▸ TASK TO COMPLETE:
Write out exactly the lines from the one containing "All structures and binding" to the end of the material, both ends included, and nothing else. Leave pictures out.

TASK MATERIAL START

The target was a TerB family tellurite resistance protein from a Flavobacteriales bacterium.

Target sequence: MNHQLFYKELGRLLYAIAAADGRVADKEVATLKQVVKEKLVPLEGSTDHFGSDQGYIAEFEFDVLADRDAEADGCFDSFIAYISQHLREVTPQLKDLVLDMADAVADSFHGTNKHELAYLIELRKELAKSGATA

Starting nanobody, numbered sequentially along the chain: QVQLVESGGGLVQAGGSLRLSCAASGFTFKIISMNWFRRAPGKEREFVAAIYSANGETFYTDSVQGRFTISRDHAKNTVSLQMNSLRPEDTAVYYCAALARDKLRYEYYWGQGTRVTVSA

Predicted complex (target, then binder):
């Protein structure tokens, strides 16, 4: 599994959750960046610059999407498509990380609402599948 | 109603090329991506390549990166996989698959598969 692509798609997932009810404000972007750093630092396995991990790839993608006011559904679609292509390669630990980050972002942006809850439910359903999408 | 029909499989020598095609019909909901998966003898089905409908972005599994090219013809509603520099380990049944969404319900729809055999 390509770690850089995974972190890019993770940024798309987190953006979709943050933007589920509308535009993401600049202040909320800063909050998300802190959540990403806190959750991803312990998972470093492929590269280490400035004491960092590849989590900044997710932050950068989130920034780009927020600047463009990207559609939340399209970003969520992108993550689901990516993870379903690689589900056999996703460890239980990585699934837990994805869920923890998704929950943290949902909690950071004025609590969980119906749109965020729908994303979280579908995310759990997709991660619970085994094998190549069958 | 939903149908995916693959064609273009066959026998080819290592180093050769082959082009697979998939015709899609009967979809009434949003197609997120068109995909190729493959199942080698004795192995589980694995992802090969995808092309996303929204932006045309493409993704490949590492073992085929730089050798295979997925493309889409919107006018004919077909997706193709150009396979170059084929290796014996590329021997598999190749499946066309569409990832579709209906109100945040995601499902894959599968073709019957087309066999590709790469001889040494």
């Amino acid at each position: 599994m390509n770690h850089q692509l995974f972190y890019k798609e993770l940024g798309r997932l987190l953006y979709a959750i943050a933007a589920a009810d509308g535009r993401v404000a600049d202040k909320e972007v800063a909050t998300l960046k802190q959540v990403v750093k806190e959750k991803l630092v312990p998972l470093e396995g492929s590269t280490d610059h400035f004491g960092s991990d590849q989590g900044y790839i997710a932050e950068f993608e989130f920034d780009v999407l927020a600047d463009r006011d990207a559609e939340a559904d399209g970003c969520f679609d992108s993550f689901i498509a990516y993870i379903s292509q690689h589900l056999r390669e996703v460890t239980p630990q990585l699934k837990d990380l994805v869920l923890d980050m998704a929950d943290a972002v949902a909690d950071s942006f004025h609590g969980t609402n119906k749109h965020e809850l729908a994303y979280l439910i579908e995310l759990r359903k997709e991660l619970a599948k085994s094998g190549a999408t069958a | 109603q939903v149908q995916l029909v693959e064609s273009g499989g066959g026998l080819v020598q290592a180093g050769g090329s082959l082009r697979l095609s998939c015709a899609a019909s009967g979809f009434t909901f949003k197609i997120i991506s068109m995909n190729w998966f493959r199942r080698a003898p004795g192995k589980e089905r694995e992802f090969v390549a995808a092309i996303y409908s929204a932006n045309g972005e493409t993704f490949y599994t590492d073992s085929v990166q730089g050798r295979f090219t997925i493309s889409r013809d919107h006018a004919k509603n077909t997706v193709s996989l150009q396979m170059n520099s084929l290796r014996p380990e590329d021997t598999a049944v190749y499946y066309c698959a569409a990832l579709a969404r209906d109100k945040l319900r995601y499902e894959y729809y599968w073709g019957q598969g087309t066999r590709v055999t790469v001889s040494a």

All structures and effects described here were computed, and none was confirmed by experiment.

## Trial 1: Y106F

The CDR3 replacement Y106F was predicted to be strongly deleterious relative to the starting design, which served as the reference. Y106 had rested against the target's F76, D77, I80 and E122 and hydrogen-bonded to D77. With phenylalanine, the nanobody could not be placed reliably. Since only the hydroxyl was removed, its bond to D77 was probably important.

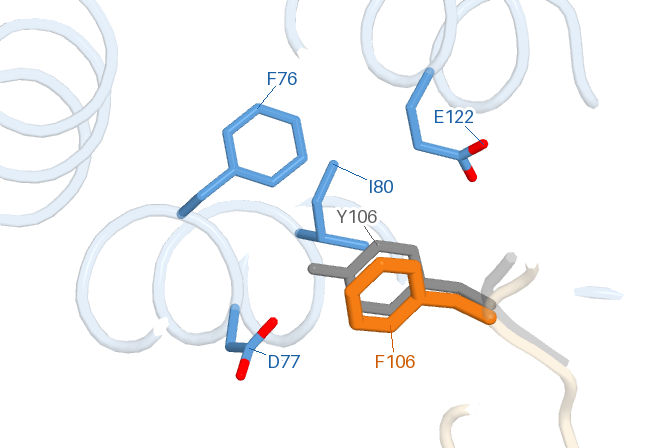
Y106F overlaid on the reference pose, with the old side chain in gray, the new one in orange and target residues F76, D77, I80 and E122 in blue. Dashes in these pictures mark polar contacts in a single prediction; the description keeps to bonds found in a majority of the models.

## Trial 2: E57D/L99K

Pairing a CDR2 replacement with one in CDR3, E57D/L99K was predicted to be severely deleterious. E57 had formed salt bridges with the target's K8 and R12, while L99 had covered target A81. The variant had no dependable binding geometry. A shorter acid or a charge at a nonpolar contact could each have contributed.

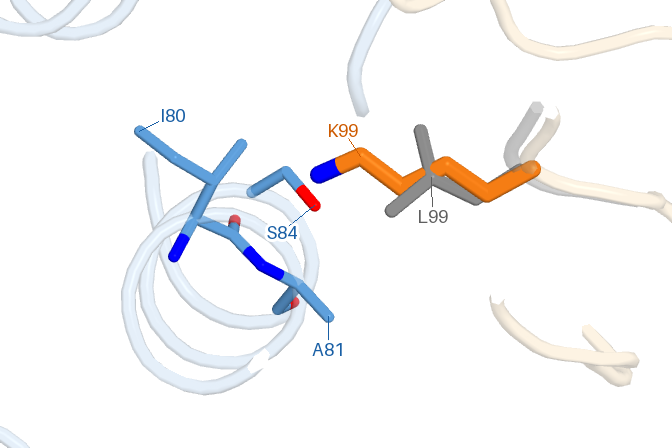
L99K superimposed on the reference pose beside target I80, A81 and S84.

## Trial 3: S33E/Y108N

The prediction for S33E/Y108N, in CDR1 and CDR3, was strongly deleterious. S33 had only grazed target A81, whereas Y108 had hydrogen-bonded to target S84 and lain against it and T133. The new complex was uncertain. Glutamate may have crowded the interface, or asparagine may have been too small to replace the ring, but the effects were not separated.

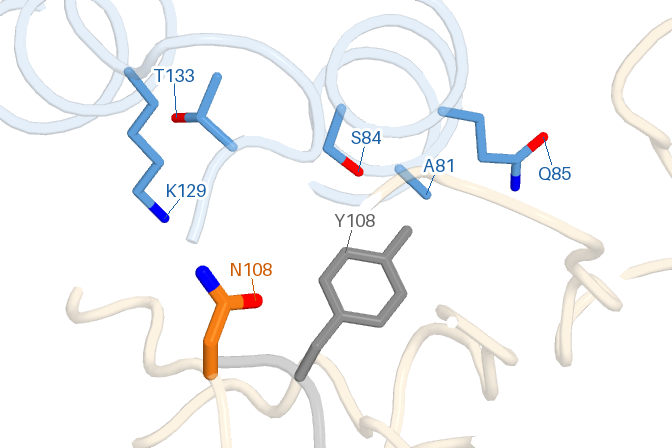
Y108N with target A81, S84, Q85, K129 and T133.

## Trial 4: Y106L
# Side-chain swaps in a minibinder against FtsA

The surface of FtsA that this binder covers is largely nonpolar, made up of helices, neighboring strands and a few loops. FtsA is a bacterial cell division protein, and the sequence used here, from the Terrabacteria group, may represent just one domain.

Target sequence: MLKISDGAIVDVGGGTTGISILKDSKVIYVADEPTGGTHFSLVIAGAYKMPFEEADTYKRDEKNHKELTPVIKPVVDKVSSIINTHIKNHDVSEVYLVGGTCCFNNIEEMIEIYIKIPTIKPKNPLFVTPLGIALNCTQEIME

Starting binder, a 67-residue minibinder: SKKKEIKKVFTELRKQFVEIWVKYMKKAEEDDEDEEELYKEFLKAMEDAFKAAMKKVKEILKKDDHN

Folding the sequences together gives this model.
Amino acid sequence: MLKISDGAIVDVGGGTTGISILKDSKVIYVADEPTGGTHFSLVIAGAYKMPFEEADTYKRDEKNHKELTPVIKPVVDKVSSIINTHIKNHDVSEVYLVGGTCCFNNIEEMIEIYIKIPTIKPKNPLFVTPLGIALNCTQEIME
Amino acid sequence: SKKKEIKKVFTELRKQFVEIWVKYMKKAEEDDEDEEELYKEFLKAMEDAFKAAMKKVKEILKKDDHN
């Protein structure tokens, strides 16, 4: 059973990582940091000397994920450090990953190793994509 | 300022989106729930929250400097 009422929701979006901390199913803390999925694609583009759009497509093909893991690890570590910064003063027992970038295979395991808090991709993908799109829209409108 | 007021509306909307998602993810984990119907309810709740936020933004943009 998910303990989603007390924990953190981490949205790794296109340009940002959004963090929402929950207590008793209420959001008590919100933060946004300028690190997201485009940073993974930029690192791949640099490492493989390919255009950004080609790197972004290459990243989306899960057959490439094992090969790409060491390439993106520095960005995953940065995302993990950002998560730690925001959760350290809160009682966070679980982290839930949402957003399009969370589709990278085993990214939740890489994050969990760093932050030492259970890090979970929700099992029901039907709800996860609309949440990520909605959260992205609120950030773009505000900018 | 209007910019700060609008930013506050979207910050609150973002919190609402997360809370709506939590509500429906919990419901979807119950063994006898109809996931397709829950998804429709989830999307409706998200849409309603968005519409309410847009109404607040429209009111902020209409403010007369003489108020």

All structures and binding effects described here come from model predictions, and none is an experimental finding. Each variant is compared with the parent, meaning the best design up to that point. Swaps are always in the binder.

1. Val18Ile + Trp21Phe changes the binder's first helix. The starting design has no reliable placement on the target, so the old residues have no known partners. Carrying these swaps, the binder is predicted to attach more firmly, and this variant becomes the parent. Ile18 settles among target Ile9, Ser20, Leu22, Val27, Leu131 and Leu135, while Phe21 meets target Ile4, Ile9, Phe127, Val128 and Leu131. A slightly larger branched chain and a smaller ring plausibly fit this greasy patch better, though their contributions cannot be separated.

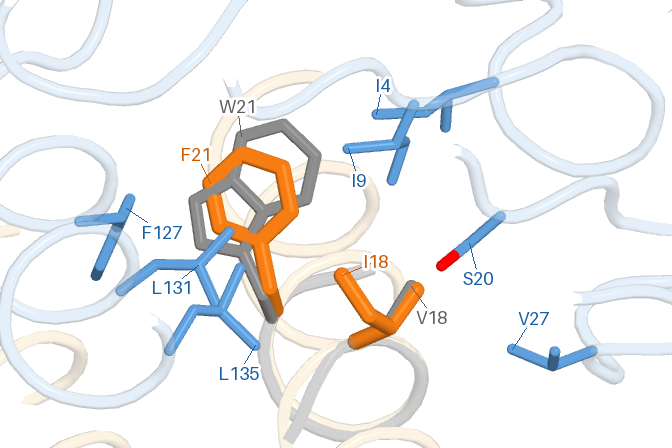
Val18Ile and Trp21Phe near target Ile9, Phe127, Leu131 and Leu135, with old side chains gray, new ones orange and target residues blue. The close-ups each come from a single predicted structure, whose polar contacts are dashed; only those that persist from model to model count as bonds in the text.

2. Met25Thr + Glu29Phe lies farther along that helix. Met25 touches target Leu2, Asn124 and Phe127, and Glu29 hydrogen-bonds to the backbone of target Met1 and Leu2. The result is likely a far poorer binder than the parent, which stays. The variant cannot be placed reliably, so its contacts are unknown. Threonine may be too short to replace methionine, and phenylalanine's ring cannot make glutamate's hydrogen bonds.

TASK MATERIAL END

▸ REPLY TO THE TASK:
All structures and binding effects described here come from model predictions, and none is an experimental finding. Each variant is compared with the parent, meaning the best design up to that point. Swaps are always in the binder.

1. Val18Ile + Trp21Phe changes the binder's first helix. The starting design has no reliable placement on the target, so the old residues have no known partners. Carrying these swaps, the binder is predicted to attach more firmly, and this variant becomes the parent. Ile18 settles among target Ile9, Ser20, Leu22, Val27, Leu131 and Leu135, while Phe21 meets target Ile4, Ile9, Phe127, Val128 and Leu131. A slightly larger branched chain and a smaller ring plausibly fit this greasy patch better, though their contributions cannot be separated.

Val18Ile and Trp21Phe near target Ile9, Phe127, Leu131 and Leu135, with old side chains gray, new ones orange and target residues blue. The close-ups each come from a single predicted structure, whose polar contacts are dashed; only those that persist from model to model count as bonds in the text.

2. Met25Thr + Glu29Phe lies farther along that helix. Met25 touches target Leu2, Asn124 and Phe127, and Glu29 hydrogen-bonds to the backbone of target Met1 and Leu2. The result is likely a far poorer binder than the parent, which stays. The variant cannot be placed reliably, so its contacts are unknown. Threonine may be too short to replace methionine, and phenylalanine's ring cannot make glutamate's hydrogen bonds.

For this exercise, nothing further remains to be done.